Look below for the line containing "E48F near target Met38 and Phe53." and the line containing "Researcher: Should F40Y go into the round?"; repeat exactly those two lines and all lines between them, and nothing else.

--

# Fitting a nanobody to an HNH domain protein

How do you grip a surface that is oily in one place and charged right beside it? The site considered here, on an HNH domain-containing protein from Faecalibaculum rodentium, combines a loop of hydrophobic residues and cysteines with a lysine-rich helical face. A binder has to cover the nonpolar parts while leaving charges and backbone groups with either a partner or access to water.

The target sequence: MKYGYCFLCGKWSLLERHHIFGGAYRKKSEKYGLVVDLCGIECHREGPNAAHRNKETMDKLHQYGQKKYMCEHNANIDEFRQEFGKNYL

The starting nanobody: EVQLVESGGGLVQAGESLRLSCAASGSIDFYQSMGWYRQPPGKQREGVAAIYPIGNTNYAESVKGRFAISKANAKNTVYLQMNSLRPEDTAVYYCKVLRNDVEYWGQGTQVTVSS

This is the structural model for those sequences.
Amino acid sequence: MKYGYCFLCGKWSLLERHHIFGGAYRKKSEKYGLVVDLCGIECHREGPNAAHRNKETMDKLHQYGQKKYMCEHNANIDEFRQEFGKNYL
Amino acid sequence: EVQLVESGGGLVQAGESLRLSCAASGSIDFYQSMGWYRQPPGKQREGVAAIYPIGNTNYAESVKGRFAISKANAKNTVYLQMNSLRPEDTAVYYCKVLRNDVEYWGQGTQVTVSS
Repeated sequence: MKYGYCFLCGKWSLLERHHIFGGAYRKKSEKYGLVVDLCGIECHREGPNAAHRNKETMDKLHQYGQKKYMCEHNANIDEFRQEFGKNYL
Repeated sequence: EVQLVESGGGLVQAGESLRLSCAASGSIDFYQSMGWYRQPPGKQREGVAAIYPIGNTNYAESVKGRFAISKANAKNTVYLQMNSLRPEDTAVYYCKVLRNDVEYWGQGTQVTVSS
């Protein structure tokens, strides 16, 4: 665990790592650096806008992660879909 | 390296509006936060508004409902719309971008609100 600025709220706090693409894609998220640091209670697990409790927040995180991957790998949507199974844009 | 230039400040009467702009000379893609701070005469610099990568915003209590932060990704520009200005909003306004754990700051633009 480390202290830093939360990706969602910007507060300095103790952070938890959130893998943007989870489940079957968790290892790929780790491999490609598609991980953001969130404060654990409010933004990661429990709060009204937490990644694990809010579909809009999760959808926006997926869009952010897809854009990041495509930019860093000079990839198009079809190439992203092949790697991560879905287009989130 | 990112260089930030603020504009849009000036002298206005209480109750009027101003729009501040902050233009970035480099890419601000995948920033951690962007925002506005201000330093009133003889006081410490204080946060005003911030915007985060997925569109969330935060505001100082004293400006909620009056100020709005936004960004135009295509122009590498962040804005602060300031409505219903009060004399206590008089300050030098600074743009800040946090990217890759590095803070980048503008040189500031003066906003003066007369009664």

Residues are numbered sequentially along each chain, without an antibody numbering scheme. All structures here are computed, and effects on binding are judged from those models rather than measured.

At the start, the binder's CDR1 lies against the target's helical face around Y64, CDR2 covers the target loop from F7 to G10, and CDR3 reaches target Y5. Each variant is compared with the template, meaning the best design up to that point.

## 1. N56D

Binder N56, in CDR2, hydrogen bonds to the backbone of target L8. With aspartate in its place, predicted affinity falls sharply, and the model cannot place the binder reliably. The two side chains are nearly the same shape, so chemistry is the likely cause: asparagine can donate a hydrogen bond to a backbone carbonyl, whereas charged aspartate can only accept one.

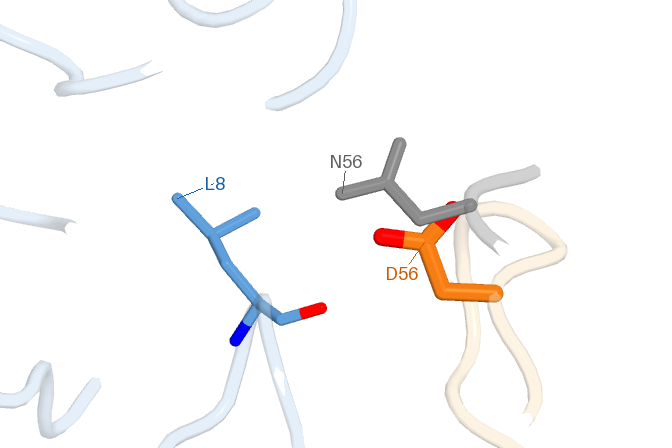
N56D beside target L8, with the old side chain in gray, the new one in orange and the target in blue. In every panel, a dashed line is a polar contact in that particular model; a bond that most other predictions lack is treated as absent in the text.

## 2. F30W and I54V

--

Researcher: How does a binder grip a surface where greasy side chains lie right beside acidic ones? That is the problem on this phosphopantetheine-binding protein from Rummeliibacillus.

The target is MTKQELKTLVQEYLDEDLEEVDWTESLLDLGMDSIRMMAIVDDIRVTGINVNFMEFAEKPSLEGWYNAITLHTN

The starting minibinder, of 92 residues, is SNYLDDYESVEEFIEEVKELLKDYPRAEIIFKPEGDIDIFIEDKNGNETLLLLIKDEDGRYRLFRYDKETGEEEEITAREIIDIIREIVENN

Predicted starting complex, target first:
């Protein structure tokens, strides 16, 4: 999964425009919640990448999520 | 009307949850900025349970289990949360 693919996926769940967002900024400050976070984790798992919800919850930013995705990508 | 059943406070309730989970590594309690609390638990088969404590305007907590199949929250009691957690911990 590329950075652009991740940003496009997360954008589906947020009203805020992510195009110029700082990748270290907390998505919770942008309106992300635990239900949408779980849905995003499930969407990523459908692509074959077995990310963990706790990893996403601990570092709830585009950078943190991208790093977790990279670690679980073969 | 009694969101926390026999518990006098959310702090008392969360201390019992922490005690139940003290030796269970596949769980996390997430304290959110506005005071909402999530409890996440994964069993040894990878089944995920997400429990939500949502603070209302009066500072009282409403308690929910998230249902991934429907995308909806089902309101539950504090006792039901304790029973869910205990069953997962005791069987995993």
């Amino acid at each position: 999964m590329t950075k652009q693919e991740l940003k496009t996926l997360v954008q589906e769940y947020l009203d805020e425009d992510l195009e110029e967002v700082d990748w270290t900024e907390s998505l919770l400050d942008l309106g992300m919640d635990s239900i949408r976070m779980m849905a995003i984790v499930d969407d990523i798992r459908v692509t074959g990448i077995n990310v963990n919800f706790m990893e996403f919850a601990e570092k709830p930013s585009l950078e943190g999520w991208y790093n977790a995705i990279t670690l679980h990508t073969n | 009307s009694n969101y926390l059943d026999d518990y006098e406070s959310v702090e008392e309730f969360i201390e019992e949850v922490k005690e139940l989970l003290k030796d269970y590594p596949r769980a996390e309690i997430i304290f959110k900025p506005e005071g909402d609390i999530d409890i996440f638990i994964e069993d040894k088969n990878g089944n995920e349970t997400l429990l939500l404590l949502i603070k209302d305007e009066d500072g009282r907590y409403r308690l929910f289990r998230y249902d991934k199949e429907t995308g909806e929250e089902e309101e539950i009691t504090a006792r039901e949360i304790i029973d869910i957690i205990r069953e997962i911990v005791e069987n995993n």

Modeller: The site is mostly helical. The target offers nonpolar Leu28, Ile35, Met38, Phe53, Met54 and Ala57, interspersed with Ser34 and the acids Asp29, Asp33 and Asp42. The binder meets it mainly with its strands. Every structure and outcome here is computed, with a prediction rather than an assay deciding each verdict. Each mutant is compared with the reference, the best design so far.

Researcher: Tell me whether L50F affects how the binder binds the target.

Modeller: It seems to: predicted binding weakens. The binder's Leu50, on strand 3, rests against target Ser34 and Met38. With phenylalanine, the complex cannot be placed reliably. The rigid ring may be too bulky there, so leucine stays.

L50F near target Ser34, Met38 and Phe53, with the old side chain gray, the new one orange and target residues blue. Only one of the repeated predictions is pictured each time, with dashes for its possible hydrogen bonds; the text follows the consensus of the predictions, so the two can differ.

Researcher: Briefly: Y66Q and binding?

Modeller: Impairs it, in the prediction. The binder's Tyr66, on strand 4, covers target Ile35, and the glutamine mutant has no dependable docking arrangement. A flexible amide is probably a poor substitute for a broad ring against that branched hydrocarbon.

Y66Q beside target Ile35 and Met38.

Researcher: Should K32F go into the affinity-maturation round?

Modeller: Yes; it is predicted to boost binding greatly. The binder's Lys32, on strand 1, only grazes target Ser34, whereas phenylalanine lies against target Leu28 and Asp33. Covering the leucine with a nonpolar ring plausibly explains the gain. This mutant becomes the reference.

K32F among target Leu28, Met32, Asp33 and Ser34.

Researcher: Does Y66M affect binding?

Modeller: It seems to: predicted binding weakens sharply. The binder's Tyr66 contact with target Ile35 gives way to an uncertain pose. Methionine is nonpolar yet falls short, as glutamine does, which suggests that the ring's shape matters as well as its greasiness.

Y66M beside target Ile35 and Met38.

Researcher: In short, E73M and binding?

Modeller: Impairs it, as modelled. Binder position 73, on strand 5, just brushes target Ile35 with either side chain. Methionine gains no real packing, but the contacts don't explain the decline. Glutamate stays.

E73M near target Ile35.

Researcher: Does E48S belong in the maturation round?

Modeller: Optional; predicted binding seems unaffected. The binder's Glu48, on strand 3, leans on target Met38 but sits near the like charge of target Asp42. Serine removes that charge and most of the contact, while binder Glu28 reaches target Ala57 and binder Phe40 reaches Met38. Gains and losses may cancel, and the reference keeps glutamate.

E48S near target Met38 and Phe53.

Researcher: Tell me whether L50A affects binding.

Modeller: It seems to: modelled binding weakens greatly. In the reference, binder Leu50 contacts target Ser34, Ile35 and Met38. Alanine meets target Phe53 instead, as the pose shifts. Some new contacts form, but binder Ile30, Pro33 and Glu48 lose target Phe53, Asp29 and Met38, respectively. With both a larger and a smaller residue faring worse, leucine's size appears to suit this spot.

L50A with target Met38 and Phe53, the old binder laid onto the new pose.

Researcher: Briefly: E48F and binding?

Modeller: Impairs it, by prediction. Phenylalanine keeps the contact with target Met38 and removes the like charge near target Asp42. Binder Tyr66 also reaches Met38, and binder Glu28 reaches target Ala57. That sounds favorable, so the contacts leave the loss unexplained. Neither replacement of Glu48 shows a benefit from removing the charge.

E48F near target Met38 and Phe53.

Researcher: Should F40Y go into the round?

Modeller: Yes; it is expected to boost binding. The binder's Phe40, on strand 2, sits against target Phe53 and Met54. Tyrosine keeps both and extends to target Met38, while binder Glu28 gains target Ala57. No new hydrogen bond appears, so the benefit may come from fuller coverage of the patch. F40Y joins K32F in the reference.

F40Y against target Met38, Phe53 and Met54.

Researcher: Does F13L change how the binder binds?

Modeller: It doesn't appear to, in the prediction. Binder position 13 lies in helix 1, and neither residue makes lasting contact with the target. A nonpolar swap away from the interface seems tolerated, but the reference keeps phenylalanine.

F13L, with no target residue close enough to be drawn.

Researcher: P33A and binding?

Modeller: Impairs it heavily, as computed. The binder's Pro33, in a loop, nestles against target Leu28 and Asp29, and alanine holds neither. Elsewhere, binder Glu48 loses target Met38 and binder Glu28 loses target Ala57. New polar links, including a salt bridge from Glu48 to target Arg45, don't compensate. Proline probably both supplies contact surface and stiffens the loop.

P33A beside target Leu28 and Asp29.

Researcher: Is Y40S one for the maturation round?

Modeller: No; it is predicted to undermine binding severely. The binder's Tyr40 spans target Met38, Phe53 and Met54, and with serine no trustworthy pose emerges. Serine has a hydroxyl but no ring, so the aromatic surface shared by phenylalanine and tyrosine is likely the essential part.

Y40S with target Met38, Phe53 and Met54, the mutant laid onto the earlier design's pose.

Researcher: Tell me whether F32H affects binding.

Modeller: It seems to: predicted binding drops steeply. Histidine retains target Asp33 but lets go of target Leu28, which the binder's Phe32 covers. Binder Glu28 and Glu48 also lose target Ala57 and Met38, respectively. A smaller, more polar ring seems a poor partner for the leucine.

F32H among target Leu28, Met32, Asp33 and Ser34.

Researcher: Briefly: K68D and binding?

--

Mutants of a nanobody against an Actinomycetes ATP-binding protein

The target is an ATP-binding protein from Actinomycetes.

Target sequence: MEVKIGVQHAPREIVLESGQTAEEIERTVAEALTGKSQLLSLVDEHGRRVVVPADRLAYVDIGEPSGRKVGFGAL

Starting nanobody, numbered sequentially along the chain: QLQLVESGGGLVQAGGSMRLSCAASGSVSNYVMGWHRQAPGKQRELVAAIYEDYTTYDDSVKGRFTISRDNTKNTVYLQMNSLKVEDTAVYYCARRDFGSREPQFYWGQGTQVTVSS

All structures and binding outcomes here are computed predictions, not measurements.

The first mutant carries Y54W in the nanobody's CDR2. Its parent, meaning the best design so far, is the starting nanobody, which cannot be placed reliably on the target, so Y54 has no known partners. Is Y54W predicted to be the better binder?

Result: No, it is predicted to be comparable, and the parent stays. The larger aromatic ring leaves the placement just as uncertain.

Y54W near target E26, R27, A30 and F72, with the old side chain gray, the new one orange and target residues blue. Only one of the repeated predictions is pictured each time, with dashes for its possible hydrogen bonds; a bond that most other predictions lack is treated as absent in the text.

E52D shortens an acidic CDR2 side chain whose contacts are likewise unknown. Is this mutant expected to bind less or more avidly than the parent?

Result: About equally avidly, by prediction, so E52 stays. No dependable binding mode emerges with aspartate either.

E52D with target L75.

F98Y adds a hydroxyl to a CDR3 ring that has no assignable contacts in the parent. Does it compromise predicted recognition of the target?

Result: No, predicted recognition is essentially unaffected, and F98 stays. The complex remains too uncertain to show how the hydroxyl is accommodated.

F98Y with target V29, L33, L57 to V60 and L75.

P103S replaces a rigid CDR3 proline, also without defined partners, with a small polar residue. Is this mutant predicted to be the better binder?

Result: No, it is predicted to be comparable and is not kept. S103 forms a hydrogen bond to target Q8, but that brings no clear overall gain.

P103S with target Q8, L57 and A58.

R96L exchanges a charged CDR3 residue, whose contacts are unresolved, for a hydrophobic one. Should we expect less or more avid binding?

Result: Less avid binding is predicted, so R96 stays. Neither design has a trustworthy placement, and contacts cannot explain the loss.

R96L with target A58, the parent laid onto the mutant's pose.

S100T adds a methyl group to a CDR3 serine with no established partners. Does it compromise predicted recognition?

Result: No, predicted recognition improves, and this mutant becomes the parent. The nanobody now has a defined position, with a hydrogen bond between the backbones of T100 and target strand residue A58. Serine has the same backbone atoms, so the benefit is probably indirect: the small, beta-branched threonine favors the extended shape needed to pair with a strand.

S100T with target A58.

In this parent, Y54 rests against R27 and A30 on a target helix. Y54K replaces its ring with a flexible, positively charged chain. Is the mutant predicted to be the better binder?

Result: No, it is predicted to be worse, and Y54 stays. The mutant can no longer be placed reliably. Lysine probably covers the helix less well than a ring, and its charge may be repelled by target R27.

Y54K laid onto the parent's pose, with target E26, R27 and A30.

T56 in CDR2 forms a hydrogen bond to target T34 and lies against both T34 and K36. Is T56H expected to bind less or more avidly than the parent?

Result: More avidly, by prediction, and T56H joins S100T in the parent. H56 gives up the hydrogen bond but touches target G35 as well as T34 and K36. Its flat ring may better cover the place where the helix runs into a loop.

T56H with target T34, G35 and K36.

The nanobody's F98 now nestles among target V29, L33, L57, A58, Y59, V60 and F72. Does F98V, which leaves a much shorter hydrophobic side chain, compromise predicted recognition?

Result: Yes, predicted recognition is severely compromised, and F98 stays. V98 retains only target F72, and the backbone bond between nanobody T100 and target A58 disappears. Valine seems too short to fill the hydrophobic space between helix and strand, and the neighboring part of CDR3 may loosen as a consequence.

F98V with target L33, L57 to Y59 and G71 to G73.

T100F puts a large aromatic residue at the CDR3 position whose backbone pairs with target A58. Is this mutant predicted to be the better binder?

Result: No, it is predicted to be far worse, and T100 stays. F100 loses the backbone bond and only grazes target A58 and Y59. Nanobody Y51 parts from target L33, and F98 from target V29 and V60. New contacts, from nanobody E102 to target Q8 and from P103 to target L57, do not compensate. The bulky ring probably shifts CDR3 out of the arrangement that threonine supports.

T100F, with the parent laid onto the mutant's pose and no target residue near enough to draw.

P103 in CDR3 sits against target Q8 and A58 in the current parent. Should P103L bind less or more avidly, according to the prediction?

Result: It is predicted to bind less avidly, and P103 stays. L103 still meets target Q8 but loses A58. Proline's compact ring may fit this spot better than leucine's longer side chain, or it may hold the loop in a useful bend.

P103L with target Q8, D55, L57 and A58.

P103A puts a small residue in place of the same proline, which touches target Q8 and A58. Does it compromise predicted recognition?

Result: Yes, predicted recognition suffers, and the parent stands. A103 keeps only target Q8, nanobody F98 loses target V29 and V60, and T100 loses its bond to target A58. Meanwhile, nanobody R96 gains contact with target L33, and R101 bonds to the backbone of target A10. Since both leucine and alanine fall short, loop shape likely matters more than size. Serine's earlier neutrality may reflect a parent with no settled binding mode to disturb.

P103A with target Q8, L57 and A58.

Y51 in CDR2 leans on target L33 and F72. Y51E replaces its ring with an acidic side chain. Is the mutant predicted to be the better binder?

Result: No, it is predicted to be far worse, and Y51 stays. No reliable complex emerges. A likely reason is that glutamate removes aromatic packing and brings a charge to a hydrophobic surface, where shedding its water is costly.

--

**WRITTEN REPLY:**
E48F near target Met38 and Phe53.

Researcher: Should F40Y go into the round?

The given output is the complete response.